▶ [PROBLEM TO WORK ON]: What is needed is an exact copy of the lines in the entries below from the one holding "Client: Also in" through the one holding "D103F overlaid on", pictures excluded.

▶ [INPUT DATA]:
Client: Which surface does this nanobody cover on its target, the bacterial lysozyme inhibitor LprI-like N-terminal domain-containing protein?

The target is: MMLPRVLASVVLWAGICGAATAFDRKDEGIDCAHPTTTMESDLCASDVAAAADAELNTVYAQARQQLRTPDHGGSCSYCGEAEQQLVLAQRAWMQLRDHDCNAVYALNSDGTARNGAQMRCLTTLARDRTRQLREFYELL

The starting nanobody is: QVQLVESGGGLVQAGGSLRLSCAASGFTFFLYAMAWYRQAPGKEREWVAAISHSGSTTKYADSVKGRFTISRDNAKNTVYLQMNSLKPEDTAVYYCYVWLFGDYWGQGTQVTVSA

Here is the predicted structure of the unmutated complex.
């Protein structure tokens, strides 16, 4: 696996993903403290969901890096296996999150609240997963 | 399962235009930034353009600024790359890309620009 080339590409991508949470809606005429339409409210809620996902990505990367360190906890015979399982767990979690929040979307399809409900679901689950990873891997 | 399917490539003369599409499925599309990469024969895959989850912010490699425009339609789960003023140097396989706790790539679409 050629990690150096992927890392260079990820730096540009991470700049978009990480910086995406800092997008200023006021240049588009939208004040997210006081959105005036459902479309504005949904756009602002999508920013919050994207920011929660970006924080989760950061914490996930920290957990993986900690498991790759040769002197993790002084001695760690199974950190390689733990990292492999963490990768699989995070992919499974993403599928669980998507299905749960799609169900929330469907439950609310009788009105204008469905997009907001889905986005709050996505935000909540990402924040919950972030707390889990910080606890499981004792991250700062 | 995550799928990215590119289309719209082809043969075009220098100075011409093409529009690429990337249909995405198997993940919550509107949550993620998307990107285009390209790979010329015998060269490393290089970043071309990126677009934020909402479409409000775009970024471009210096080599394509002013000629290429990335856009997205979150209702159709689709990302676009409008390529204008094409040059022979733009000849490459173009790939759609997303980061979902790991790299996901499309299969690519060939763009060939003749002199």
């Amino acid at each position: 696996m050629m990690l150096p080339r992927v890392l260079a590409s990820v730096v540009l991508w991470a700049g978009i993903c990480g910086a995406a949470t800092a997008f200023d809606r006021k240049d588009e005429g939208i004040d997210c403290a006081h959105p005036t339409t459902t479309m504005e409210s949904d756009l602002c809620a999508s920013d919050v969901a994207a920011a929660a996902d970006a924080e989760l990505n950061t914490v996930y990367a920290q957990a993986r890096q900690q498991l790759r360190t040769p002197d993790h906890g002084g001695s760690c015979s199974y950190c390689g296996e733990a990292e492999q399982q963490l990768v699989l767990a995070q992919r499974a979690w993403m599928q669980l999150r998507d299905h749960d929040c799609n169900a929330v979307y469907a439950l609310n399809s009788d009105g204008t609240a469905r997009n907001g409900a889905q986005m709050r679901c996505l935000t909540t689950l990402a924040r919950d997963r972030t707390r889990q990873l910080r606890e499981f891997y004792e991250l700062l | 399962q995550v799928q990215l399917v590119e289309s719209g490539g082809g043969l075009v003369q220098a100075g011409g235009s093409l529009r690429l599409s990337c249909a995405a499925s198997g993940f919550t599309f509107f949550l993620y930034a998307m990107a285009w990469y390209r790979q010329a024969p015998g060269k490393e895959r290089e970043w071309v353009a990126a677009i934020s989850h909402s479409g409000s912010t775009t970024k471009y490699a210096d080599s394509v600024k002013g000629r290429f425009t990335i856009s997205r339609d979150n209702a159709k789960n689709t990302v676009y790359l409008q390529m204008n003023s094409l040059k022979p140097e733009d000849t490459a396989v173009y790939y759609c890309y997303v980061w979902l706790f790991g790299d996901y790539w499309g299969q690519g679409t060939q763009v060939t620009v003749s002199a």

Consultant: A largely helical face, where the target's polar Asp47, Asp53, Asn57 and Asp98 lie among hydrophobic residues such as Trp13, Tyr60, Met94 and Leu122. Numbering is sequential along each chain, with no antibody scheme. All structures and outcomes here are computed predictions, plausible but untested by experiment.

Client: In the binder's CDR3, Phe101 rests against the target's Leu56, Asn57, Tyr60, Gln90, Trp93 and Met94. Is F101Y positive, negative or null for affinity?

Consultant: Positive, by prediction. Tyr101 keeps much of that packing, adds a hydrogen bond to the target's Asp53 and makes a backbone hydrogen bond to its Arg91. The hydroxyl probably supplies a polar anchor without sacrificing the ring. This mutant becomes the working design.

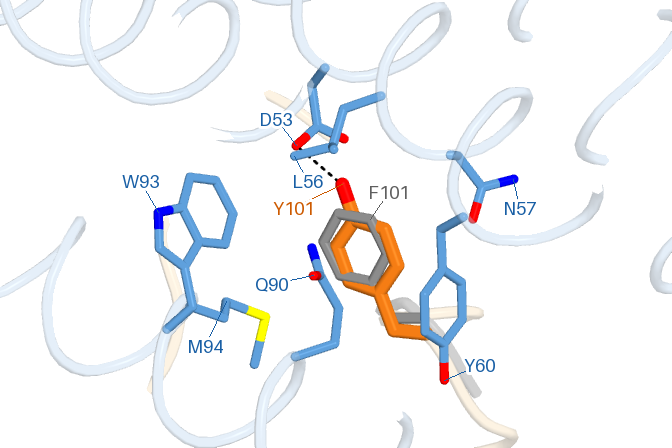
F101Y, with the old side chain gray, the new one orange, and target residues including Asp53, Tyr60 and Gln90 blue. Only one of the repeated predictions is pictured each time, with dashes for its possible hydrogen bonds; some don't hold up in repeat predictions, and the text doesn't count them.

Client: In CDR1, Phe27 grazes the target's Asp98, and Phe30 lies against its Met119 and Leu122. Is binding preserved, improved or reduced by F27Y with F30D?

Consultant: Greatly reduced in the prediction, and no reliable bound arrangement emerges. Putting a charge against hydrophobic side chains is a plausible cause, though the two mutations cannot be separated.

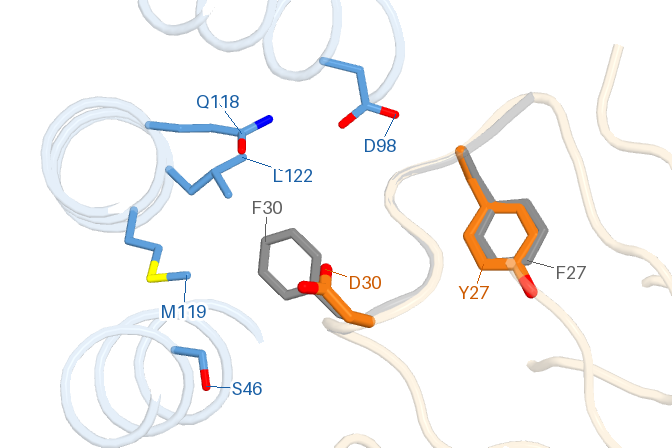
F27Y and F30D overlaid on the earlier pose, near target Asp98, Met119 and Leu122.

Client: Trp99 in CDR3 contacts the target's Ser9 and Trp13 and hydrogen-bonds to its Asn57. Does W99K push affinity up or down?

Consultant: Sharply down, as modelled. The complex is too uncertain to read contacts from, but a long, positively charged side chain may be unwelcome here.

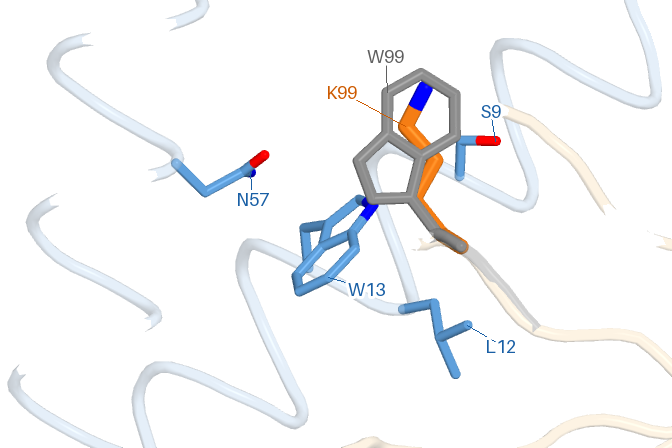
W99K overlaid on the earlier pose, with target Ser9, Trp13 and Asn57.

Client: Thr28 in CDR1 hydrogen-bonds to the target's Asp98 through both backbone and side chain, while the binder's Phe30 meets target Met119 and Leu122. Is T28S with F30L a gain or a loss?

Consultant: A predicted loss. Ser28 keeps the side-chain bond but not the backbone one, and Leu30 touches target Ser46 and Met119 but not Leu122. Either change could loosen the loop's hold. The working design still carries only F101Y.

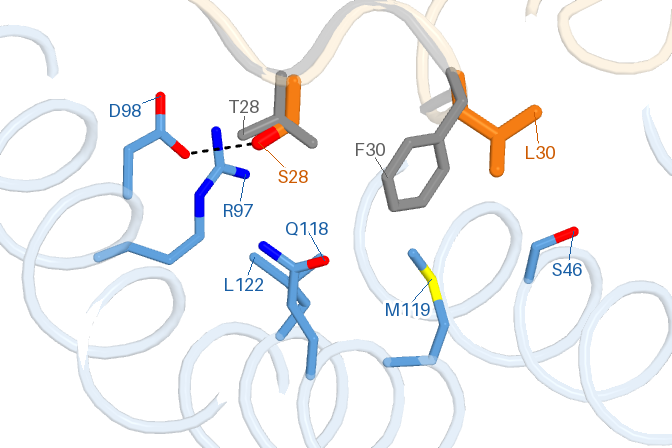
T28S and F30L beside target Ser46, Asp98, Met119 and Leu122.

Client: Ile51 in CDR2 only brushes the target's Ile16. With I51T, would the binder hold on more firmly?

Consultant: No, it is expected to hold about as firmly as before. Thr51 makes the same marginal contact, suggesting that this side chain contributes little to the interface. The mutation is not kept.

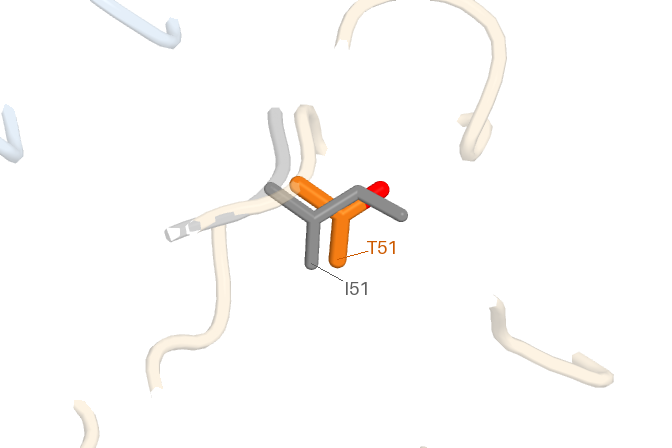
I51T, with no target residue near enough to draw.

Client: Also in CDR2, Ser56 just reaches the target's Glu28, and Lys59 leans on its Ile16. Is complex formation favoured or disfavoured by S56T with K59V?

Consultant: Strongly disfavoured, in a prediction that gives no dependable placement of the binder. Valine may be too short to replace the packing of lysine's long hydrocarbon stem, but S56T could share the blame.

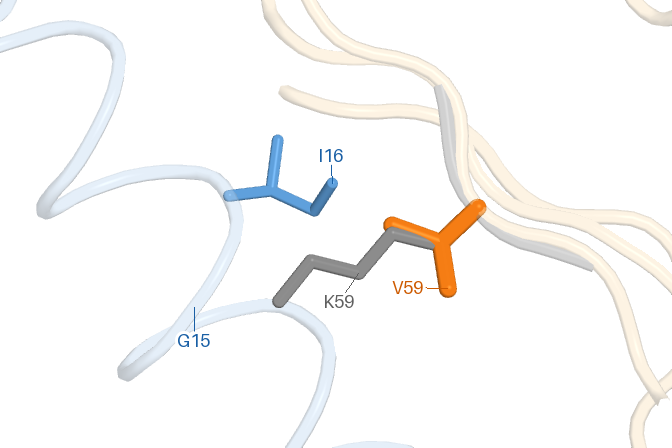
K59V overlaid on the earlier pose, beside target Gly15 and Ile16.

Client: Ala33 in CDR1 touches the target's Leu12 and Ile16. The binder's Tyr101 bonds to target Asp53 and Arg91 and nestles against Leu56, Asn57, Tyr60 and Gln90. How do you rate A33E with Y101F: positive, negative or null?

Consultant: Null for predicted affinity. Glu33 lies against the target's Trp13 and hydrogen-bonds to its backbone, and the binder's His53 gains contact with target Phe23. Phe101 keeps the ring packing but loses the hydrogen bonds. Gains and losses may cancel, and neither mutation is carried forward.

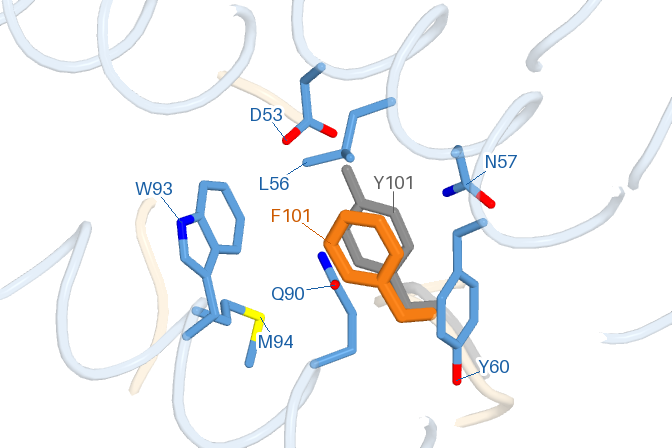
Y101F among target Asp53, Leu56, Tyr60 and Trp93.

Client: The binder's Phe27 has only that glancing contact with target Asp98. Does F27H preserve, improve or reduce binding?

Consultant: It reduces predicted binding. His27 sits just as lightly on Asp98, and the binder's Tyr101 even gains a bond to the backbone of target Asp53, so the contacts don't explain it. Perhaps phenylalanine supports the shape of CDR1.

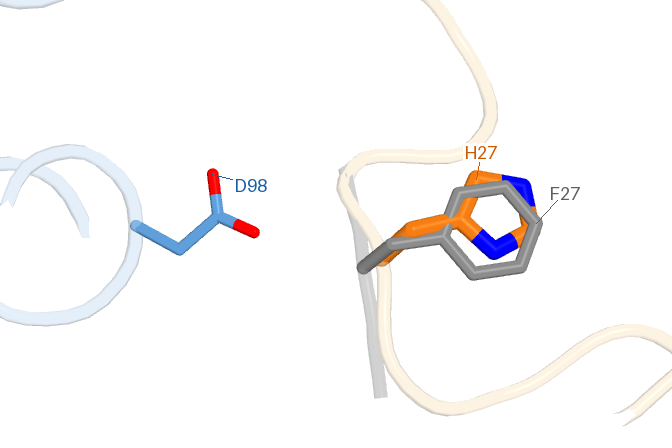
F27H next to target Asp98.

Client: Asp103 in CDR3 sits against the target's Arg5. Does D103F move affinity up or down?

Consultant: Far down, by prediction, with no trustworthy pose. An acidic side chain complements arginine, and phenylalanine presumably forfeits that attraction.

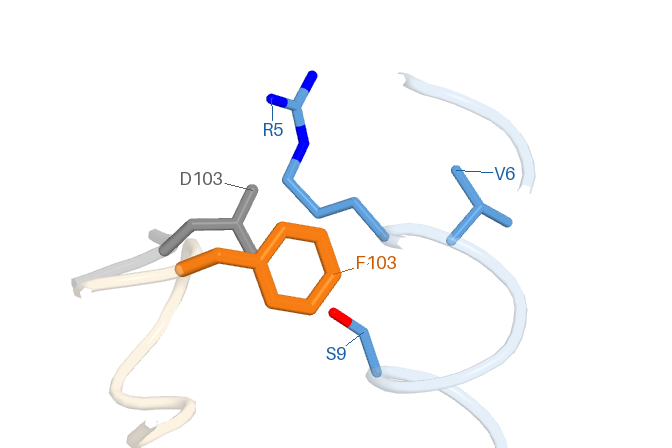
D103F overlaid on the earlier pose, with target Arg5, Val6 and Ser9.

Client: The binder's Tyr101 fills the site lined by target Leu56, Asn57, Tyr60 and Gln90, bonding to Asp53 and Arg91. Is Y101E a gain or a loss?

▶ [EXERCISE ANSWER]:
Client: Also in CDR2, Ser56 just reaches the target's Glu28, and Lys59 leans on its Ile16. Is complex formation favoured or disfavoured by S56T with K59V?

Consultant: Strongly disfavoured, in a prediction that gives no dependable placement of the binder. Valine may be too short to replace the packing of lysine's long hydrocarbon stem, but S56T could share the blame.

K59V overlaid on the earlier pose, beside target Gly15 and Ile16.

Client: Ala33 in CDR1 touches the target's Leu12 and Ile16. The binder's Tyr101 bonds to target Asp53 and Arg91 and nestles against Leu56, Asn57, Tyr60 and Gln90. How do you rate A33E with Y101F: positive, negative or null?

Consultant: Null for predicted affinity. Glu33 lies against the target's Trp13 and hydrogen-bonds to its backbone, and the binder's His53 gains contact with target Phe23. Phe101 keeps the ring packing but loses the hydrogen bonds. Gains and losses may cancel, and neither mutation is carried forward.

Y101F among target Asp53, Leu56, Tyr60 and Trp93.

Client: The binder's Phe27 has only that glancing contact with target Asp98. Does F27H preserve, improve or reduce binding?

Consultant: It reduces predicted binding. His27 sits just as lightly on Asp98, and the binder's Tyr101 even gains a bond to the backbone of target Asp53, so the contacts don't explain it. Perhaps phenylalanine supports the shape of CDR1.

F27H next to target Asp98.

Client: Asp103 in CDR3 sits against the target's Arg5. Does D103F move affinity up or down?

Consultant: Far down, by prediction, with no trustworthy pose. An acidic side chain complements arginine, and phenylalanine presumably forfeits that attraction.

D103F overlaid on the earlier pose, with target Arg5, Val6 and Ser9.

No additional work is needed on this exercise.